Throw In The Towel? Me? #JusJoJan #socs

To "throw in the towel" (as Susan points out here) comes from the world of boxing, when either the boxer or his cornerman decides that he’s had enough and tosses the towel in the ring to let the referee know that’s it. It’s his way of saying "No más," as Roberto Durán said when he was fighting "Sugar Ray" Leonard in 1980. We would look at it as saying "I give up," "I quit," or "I’ve had enough."

All this talk about boxing makes me think of Howard Cosell, sports announcer for ABC from the mid-’50’s until the mid-’80’s, when he was fired after his book, I Never Played The Game, was published. Howard once said "I’ve been called arrogant, pompous, obnoxious, vain, cruel, verbose, a showoff. And, of course, I am." Yes, he was all those things, but we liked him anyway. He was one of my birthday twins…

Howard Cosell sparring with Muhammad Ali

Linda runs Stream of Consciousness Saturday, and during Jasnuary also runs Just Jot It January.

Now a word about pastries and baked goods, baked with care by County Fair.
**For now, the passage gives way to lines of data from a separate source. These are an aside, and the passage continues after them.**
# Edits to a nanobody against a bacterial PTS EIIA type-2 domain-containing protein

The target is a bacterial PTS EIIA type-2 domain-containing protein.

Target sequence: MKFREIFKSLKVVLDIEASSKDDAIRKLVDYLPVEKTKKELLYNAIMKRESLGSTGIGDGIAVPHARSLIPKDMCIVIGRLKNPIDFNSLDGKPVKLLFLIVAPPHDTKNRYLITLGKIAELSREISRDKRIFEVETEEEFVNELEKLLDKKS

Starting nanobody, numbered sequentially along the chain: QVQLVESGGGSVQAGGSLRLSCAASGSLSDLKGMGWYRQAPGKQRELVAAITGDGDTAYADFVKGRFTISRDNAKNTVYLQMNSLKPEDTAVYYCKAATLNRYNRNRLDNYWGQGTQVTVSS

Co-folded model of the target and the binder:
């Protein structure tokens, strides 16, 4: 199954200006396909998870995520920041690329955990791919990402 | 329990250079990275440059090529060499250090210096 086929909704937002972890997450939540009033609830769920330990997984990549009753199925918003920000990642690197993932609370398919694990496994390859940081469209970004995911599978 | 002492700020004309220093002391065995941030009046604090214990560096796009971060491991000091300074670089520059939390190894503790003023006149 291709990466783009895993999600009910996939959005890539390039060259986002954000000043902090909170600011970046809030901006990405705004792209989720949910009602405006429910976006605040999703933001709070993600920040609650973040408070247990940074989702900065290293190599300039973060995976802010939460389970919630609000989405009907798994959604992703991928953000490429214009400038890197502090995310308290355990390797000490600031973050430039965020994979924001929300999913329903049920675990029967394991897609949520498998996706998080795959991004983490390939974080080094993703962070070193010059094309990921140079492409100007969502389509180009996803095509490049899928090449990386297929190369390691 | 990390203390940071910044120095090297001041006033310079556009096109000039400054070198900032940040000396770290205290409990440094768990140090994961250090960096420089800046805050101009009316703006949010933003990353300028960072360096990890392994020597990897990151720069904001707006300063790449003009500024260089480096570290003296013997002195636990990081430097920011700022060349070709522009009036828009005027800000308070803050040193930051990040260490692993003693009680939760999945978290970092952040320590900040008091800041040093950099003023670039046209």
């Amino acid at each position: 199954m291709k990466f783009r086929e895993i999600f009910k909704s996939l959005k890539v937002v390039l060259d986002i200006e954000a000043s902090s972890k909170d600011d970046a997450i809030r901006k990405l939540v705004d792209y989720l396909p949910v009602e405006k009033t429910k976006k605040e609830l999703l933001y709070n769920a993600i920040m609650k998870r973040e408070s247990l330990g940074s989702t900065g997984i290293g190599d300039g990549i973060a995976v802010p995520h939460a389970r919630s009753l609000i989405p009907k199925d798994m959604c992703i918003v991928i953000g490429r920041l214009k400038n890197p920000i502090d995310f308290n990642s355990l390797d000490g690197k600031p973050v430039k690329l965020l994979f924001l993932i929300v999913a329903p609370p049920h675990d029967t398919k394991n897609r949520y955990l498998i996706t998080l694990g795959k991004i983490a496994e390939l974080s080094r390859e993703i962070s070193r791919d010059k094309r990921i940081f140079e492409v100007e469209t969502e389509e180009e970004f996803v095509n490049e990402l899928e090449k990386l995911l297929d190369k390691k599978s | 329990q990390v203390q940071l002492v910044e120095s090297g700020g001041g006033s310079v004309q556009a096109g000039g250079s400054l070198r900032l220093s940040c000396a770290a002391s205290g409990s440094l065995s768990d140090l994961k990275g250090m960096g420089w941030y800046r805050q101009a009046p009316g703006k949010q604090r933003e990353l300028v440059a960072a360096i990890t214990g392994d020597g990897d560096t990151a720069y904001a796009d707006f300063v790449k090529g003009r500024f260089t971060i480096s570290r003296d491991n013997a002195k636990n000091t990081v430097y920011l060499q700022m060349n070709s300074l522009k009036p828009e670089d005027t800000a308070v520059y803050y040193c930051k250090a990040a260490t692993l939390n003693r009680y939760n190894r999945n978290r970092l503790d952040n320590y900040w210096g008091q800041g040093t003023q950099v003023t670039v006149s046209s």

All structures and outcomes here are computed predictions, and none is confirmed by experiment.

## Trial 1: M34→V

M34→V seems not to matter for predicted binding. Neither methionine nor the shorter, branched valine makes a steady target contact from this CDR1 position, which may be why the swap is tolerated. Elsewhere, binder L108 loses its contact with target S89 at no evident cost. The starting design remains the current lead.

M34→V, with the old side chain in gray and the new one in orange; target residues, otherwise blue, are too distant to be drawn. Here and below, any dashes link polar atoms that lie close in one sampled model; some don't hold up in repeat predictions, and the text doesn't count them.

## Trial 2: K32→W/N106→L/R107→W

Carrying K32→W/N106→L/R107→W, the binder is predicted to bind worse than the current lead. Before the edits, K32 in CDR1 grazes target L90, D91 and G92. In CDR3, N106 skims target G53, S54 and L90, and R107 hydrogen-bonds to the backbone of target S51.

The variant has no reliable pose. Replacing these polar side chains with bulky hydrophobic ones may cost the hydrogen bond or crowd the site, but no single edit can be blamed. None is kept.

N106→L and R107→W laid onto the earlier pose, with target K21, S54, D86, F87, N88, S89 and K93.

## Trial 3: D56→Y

13 thoughts on “Throw In The Towel? Me? #JusJoJan #socs

  1. I’m glad you shared the meaning of the phrase…all I could think of is when in football the coach throws the flag to signal a challenge.
    I think of you when it comes to blogging challenges, you are so good at keeping up with them and finding such fun things to write about! I remain impressed and congrats for making it through another January as a shining star!


    1. I think the fans loved Howard because he was direct and said what they were thinking. Not sure the TV executives liked him, because he’d say things he didn’t like. I should read his memoir, “I Never Played The Game.” That was the final straw and what got him fired.
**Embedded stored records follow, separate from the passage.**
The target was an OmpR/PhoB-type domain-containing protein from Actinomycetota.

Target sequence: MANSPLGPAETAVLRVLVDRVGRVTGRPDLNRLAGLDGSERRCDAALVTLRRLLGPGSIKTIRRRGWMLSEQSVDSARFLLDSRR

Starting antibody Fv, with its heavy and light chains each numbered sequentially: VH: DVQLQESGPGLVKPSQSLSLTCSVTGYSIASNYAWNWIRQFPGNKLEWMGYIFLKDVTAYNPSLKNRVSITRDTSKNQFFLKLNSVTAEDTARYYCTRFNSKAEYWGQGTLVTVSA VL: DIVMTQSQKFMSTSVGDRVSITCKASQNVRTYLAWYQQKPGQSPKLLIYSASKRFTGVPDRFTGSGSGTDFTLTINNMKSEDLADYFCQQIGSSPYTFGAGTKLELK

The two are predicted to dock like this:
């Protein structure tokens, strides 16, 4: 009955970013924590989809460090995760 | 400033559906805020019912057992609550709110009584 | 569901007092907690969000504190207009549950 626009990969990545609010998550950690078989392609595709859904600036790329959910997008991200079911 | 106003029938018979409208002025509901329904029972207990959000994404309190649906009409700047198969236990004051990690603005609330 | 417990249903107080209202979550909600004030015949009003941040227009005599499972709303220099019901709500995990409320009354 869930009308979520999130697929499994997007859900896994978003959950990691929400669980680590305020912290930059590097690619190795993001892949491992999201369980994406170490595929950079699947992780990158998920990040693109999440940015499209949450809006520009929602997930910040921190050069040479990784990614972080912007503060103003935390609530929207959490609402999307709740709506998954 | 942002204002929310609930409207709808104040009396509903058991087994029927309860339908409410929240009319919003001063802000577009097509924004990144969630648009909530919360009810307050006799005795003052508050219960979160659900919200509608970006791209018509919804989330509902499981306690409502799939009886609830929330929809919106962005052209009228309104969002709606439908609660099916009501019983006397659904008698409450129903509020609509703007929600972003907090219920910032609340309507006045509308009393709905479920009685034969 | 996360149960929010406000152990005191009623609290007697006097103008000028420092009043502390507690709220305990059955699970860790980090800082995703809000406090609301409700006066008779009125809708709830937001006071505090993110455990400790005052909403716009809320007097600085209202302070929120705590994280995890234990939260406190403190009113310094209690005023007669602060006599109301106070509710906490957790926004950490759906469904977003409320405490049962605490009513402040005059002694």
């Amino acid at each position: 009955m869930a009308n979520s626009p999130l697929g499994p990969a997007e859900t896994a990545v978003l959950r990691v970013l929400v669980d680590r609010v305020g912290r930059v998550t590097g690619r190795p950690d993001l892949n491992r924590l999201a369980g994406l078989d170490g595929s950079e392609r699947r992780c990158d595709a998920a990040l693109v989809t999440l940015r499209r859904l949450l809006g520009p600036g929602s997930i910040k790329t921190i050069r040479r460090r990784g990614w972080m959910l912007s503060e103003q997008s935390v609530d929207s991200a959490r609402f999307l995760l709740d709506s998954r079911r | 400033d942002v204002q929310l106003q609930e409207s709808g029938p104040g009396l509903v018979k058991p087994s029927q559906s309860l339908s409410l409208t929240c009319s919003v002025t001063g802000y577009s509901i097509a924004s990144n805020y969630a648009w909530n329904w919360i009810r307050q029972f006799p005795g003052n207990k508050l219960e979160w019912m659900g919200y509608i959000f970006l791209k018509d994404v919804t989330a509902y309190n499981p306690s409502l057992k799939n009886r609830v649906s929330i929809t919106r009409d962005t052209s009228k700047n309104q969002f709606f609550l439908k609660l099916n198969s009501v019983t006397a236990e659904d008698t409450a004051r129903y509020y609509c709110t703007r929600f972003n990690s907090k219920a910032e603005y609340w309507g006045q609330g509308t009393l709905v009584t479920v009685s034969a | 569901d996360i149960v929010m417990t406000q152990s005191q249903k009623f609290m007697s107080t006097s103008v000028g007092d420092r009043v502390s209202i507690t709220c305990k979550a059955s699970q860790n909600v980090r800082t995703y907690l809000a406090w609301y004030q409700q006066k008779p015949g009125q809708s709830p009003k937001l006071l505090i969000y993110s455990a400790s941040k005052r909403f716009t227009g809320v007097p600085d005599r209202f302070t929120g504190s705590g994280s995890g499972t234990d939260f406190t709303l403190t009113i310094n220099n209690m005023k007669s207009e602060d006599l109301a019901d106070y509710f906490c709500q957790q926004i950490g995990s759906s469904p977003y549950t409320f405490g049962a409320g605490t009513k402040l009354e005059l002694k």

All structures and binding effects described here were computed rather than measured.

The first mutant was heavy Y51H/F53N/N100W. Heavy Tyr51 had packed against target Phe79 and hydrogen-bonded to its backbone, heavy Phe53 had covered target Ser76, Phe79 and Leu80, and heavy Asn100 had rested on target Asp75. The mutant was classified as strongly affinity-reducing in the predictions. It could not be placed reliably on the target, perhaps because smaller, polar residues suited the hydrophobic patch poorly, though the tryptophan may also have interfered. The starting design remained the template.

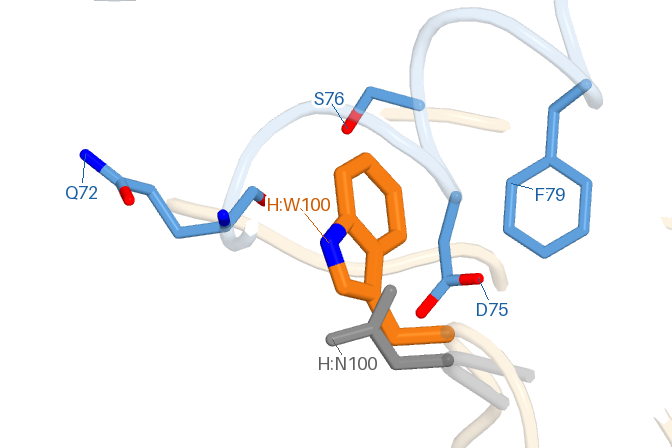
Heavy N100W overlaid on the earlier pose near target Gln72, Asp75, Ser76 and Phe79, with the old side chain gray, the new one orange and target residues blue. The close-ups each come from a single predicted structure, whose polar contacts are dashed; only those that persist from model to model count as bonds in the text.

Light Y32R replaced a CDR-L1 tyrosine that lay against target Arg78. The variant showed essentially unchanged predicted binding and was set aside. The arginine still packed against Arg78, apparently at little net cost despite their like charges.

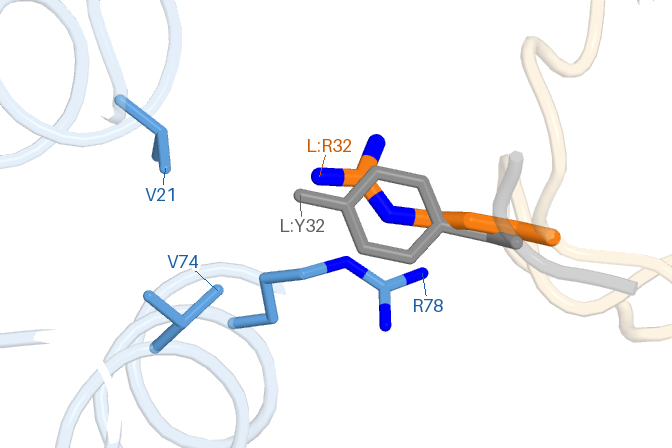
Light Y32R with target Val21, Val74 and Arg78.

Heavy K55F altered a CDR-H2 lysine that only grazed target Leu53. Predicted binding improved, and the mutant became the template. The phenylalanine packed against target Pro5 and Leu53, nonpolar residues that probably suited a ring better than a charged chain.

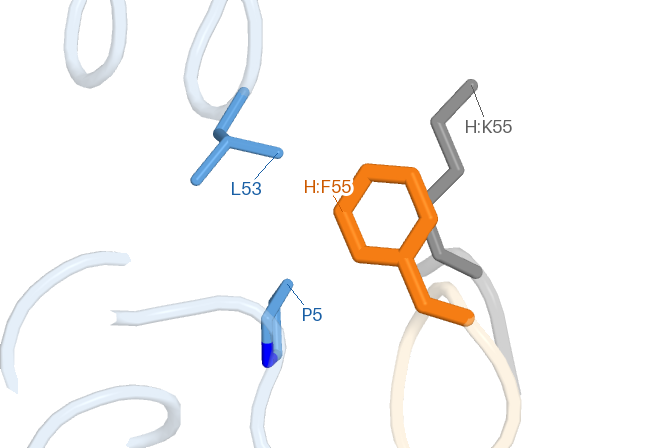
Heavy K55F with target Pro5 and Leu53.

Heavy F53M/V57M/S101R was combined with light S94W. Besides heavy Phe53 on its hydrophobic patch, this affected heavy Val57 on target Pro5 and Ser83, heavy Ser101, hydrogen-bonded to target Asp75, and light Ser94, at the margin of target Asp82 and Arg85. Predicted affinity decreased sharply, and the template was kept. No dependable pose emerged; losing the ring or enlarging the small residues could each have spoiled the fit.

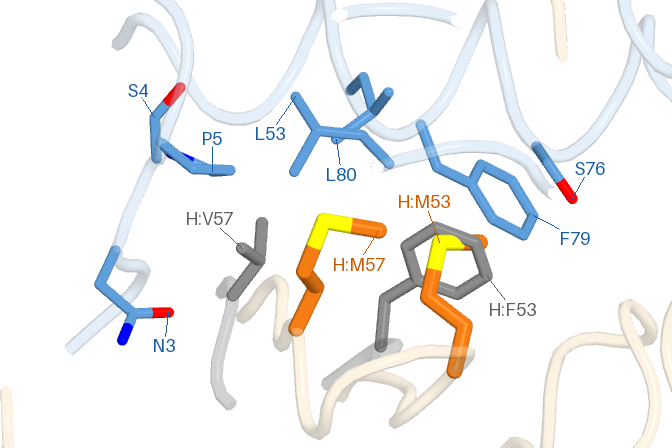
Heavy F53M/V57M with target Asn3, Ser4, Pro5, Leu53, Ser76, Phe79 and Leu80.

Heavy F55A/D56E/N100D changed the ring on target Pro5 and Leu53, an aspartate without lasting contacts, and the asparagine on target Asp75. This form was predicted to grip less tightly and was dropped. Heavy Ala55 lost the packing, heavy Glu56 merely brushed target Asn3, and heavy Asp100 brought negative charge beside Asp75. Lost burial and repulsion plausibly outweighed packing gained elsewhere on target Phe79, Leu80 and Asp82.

      As for Ali, he was The Greatest. Just ask him, he’d tell you. 🤣 Then he’d get in the ring and prove it.


  2. Ali was a real “boxer” I loved watching him ‘dance’. He made it look easy!
    Howard’s kind of announcer wouldn’t/couldn’t be tolerated today. Honesty equals ‘hate speech’ now.


    1. I know, and that’s a shame, because the man had no hate in him whatsoever. He and Ali would throw shade at each other, but they had a lot of respect for each other. I thought he was an excellent announcer. Brash and opinionated? You bet. He did a commercial once on radio where he said “a lot of people call me controversial, and I say, so what?” I found myself agreeing with him more often than not. He wasn’t afraid to “go there.”